🤖 AI Summary
This work proposes a Bayesian quantum tomography method based on Langevin sampling for the efficient classical reconstruction of low-rank quantum states. By employing the Burer–Monteiro factorization, the posterior distribution is constrained to the manifold of low-rank density matrices, and a complex-valued low-rank-promoting prior is introduced to enhance estimation efficiency. The approach enables scalable Bayesian inference in both known- and unknown-rank settings and establishes a PAC-Bayesian error bound that matches the optimal theoretical rate. When the target quantum state has low rank, the method achieves significantly improved computational scalability compared to existing techniques while attaining statistically optimal estimation accuracy.
📝 Abstract
Quantum tomography involves obtaining a full classical description of a prepared quantum state from experimental results.
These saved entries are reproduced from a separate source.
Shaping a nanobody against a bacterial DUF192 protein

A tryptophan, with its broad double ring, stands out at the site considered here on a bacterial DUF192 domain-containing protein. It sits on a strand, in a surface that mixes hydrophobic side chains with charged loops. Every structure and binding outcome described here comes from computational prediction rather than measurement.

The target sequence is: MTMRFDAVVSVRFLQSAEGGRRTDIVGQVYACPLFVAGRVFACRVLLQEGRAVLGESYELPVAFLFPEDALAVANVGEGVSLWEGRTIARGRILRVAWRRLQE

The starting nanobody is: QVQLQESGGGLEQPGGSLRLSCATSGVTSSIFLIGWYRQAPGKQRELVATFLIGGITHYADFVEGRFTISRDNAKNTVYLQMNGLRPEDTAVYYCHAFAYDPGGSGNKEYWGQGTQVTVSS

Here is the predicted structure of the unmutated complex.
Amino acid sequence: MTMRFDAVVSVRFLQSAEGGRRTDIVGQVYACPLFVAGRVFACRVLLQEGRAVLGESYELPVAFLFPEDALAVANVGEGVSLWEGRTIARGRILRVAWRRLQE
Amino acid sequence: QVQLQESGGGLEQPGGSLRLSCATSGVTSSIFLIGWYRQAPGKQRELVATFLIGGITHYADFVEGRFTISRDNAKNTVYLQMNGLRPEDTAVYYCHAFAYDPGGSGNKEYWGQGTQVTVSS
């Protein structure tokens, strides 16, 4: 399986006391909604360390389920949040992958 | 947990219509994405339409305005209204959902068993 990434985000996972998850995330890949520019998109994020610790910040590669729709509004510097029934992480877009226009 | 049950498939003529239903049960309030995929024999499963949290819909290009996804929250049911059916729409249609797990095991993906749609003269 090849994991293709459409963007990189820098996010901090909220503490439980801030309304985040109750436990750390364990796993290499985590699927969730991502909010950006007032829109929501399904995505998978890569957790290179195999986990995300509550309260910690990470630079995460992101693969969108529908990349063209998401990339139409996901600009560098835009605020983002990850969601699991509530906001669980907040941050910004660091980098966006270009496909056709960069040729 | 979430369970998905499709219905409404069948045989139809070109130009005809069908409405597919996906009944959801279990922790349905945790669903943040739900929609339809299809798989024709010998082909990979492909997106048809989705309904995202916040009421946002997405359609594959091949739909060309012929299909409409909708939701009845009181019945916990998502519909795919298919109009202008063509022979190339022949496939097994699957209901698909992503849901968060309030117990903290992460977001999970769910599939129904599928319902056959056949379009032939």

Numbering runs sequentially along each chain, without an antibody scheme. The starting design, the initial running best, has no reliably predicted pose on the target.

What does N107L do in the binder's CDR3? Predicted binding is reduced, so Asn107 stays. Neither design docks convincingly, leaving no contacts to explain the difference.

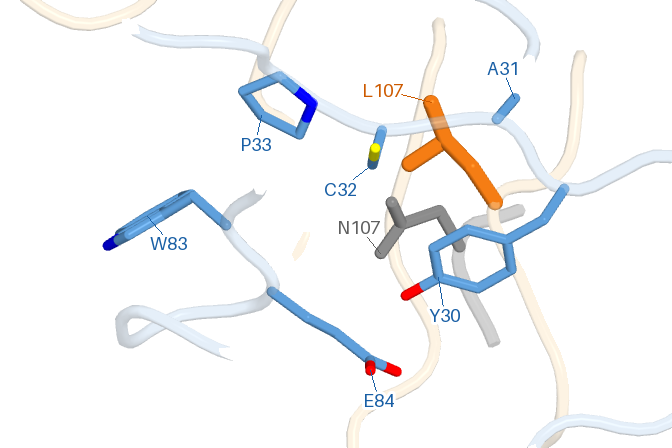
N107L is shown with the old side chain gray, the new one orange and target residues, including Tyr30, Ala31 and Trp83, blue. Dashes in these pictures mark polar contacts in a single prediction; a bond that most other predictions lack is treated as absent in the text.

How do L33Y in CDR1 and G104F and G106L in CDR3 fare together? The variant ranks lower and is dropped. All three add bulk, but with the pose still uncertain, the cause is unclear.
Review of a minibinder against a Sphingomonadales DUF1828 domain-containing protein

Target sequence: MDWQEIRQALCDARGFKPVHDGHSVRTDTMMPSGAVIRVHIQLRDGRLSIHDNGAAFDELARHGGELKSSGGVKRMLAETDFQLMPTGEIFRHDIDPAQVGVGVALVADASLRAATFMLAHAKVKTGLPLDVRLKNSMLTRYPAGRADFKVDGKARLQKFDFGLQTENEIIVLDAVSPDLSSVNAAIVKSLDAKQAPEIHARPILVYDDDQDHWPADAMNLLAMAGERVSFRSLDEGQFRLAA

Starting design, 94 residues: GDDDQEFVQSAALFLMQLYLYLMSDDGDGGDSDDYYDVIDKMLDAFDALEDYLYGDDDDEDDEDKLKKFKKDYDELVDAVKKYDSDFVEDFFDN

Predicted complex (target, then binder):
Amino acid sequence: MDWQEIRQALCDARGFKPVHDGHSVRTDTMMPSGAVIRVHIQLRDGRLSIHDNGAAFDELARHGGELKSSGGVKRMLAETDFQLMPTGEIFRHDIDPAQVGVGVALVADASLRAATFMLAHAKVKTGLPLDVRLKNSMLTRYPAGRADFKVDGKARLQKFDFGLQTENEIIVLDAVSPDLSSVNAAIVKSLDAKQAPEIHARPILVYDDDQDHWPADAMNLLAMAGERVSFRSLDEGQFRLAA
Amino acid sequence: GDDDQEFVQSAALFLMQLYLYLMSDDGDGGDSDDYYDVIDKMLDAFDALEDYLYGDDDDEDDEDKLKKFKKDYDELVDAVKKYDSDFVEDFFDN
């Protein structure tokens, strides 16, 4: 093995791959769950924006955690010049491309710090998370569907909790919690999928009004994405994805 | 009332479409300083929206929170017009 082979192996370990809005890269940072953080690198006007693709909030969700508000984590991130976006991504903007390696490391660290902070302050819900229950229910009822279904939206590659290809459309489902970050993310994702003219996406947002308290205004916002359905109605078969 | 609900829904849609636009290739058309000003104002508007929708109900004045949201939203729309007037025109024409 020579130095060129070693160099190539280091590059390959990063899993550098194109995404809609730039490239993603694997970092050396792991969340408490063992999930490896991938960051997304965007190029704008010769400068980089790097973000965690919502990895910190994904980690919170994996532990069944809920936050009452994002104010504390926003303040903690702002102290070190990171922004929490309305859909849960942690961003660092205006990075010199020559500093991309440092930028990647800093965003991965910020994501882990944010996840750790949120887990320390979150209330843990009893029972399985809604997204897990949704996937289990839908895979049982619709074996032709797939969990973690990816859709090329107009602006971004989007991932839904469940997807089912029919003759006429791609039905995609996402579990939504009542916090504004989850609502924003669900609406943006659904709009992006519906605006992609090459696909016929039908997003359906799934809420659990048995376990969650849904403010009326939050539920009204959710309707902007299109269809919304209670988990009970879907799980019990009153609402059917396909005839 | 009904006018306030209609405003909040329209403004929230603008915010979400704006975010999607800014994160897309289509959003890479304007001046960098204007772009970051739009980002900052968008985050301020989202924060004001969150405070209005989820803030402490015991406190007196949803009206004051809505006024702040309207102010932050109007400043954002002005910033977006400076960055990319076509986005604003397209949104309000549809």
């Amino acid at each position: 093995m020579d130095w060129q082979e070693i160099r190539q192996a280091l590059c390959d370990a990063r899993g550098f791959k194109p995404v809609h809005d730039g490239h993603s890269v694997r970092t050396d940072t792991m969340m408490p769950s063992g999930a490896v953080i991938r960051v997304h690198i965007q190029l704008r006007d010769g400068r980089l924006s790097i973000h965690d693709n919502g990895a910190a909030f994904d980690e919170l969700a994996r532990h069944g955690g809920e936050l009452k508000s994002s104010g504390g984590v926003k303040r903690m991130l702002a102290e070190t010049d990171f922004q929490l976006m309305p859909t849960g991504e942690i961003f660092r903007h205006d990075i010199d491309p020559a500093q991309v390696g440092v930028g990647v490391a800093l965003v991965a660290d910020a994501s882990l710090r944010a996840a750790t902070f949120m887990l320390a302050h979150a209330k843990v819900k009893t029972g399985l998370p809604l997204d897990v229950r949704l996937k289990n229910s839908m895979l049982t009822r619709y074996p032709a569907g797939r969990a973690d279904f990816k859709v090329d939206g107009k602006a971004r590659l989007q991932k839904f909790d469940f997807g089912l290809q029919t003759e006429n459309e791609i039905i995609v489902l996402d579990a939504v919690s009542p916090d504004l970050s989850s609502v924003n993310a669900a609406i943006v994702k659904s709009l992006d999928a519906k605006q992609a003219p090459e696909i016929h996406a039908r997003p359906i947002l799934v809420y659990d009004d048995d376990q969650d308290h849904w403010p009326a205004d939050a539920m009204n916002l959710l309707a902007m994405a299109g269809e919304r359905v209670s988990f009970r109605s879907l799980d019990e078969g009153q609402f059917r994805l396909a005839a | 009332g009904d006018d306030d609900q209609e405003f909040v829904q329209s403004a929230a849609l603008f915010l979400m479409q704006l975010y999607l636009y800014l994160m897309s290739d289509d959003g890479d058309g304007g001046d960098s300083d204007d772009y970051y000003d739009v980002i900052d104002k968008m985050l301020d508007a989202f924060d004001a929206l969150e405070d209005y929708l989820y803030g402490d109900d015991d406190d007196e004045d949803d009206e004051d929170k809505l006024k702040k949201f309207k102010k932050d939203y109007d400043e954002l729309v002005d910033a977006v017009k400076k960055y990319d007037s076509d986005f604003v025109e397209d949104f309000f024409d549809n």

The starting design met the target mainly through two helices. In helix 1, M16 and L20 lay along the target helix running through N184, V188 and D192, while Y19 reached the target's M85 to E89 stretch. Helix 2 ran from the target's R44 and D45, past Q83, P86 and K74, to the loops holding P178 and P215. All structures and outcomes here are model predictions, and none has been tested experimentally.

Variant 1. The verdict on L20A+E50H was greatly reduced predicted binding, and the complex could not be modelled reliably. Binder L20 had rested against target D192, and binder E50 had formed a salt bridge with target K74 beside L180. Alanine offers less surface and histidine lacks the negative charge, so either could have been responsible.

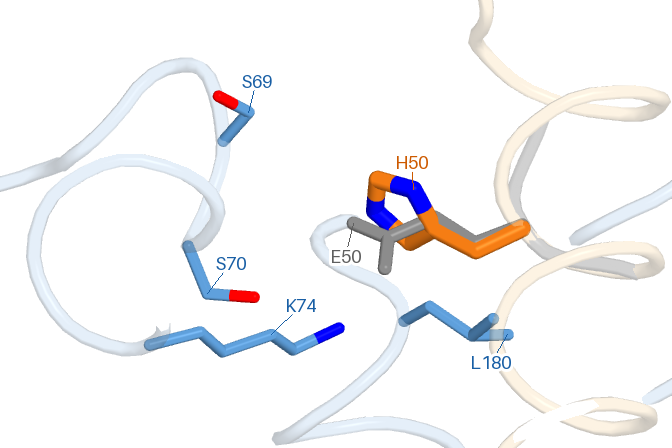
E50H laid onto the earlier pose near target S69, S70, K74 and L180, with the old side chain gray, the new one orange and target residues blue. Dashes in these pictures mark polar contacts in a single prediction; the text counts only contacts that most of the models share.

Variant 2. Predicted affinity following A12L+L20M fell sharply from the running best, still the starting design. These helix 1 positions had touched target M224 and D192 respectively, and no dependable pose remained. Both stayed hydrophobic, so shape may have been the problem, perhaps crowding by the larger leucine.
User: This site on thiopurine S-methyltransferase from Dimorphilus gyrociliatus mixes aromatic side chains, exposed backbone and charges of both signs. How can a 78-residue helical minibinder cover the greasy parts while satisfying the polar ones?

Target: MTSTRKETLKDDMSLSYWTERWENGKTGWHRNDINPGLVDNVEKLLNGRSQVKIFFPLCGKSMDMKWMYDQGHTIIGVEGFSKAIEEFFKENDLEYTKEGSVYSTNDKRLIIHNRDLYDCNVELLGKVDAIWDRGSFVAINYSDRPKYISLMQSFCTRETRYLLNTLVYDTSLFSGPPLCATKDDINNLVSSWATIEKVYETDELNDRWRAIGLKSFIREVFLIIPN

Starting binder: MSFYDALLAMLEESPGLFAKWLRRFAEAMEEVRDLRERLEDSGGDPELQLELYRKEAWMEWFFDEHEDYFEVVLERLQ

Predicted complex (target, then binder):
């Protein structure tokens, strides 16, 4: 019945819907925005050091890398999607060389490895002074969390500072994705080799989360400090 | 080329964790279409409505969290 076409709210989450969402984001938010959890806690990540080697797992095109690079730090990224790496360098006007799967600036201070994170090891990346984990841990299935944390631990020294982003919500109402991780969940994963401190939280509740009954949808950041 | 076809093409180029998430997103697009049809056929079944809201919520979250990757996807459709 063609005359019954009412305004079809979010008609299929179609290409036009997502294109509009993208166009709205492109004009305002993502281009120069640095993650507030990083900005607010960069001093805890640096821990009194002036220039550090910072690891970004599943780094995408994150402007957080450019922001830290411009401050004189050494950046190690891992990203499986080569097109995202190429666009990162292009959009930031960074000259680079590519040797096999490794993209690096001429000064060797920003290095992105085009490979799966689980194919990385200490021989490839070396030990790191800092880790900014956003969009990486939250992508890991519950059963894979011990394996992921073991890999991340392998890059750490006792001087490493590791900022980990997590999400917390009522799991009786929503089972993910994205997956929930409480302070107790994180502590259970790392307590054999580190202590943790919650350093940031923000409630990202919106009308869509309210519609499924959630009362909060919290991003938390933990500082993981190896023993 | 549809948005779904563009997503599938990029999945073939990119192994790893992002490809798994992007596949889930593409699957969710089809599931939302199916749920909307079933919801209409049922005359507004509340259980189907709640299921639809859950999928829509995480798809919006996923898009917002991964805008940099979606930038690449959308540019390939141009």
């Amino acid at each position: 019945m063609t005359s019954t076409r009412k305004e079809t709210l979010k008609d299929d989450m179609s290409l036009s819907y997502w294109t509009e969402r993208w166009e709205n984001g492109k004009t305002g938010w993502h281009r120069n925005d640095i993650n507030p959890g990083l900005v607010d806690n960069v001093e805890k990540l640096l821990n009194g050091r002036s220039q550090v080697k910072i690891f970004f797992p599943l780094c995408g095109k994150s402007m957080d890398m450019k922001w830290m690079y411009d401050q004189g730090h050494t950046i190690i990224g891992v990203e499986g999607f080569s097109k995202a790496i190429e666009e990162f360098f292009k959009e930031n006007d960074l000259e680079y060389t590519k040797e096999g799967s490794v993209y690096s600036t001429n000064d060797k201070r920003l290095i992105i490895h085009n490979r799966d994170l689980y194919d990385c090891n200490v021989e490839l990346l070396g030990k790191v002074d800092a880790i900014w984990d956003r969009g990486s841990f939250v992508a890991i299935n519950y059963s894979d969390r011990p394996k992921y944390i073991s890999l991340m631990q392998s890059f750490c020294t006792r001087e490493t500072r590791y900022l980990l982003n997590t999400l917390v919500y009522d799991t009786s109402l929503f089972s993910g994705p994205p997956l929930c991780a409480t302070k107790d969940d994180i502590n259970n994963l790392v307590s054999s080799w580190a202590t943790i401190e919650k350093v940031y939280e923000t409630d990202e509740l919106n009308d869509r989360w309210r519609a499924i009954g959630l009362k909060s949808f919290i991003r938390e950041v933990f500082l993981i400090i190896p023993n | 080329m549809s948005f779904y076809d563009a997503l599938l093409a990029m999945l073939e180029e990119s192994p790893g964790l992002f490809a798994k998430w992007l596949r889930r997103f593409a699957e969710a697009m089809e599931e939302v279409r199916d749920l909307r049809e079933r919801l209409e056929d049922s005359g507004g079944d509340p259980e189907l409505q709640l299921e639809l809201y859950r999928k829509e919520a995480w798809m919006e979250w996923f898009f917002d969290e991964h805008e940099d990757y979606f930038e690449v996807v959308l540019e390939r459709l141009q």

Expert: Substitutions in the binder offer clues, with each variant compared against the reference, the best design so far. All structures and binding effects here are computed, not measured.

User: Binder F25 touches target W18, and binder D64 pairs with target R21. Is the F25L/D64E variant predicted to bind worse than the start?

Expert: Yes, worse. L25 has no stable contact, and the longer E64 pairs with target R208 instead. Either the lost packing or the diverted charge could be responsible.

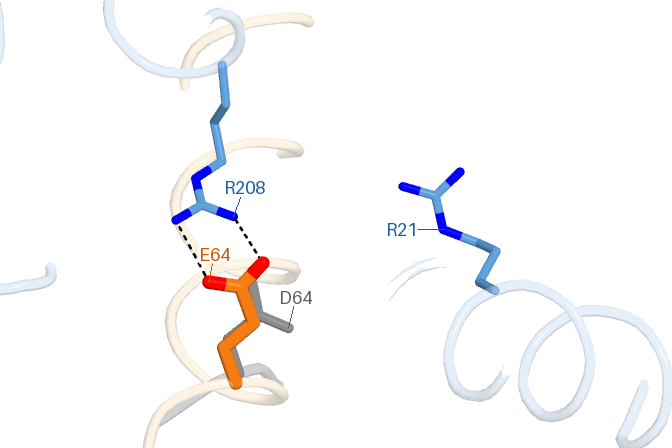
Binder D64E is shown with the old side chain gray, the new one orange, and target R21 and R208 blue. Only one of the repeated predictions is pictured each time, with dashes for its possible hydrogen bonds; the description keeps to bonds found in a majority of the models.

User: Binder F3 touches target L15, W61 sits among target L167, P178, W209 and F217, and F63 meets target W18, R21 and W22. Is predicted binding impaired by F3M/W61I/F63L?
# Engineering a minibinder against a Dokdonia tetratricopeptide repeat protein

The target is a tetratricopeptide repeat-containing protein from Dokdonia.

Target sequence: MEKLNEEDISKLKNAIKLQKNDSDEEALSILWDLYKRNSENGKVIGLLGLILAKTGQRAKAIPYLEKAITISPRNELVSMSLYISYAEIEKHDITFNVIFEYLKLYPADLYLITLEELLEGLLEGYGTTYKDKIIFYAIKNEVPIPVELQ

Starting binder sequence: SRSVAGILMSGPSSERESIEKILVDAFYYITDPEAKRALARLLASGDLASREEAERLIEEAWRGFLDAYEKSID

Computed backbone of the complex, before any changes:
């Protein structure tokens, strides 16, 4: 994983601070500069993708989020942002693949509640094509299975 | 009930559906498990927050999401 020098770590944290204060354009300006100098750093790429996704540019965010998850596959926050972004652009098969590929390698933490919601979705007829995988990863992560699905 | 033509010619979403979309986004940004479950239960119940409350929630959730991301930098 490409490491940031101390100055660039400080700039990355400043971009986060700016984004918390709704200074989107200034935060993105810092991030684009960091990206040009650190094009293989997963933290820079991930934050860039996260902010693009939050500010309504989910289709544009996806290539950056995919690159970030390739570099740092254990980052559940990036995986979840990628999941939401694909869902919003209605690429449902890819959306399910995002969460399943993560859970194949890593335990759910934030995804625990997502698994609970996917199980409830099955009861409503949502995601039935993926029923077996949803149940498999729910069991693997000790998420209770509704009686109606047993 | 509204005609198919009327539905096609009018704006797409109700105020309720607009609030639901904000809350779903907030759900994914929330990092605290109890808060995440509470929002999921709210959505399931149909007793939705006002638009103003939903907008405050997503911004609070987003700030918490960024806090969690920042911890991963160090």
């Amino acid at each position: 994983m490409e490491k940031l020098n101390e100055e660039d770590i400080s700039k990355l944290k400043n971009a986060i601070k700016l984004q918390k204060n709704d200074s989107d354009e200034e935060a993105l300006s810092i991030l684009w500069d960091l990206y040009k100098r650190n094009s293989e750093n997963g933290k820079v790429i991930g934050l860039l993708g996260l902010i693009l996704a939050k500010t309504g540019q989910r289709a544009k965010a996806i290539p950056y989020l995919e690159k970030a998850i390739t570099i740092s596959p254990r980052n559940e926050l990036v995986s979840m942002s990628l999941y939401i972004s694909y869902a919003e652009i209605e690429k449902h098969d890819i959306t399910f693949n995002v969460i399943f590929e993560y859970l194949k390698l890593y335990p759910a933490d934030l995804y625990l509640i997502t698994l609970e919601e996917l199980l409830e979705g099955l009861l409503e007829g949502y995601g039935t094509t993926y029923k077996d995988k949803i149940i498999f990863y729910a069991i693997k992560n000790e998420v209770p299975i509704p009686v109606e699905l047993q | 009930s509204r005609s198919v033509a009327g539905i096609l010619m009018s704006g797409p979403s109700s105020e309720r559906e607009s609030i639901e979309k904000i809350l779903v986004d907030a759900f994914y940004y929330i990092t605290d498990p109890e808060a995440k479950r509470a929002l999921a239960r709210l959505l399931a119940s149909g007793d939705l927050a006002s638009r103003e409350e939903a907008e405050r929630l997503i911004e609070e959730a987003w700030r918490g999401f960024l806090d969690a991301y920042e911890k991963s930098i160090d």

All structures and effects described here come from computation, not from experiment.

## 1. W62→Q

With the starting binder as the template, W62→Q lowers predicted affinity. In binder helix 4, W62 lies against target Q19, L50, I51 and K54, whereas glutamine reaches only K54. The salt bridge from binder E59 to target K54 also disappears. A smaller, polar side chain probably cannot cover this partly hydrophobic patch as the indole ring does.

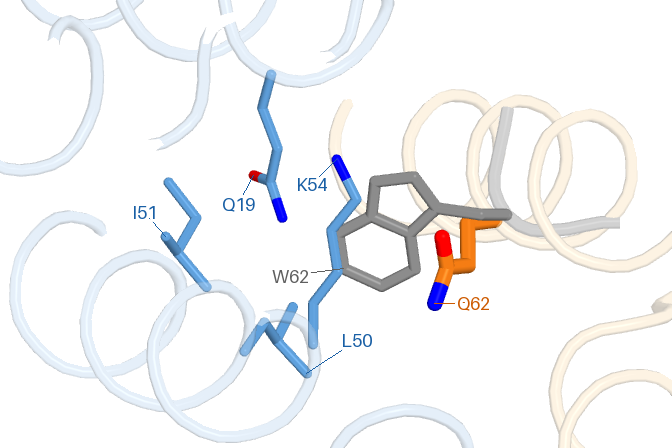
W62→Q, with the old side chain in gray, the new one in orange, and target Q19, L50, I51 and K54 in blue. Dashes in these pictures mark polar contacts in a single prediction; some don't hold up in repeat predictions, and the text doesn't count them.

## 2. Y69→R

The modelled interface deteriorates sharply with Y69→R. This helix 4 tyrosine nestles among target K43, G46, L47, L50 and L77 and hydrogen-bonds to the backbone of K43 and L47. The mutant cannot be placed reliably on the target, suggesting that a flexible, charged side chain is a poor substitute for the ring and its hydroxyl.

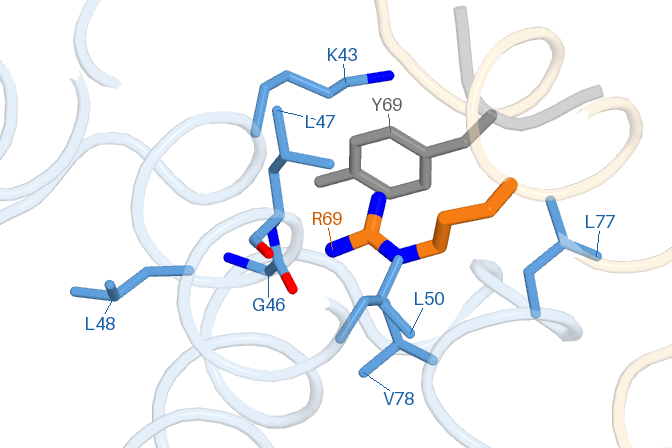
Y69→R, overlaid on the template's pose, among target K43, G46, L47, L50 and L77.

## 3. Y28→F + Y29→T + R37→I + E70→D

We propose a Langevin sampler for quantum tomography, that relies on a new formulation of Bayesian quantum tomography exploiting the Burer-Monteiro factorization of Hermitian positive-semidefinite matrices. If the rank of the target density matrix is known, this formulation allows us to define a posterior distribution that is only supported on matrices whose rank is upper-bounded by the rank of the target density matrix. Conversely, if the target rank is unknown, any upper bound on the rank can be used by our algorithm, and the rank of the resulting posterior mean estimator is further reduced by the use of a low-rank promoting prior density. This prior density is a complex extension of the one proposed in (Annales de l'Institut Henri Poincare Probability and Statistics, 56(2):1465-1483, 2020). We derive a PAC-Bayesian bound on our proposed estimator that matches the best bounds available in the literature, and we show numerically that it leads to strong scalability improvements compared to existing techniques when the rank of the density matrix is known to be small.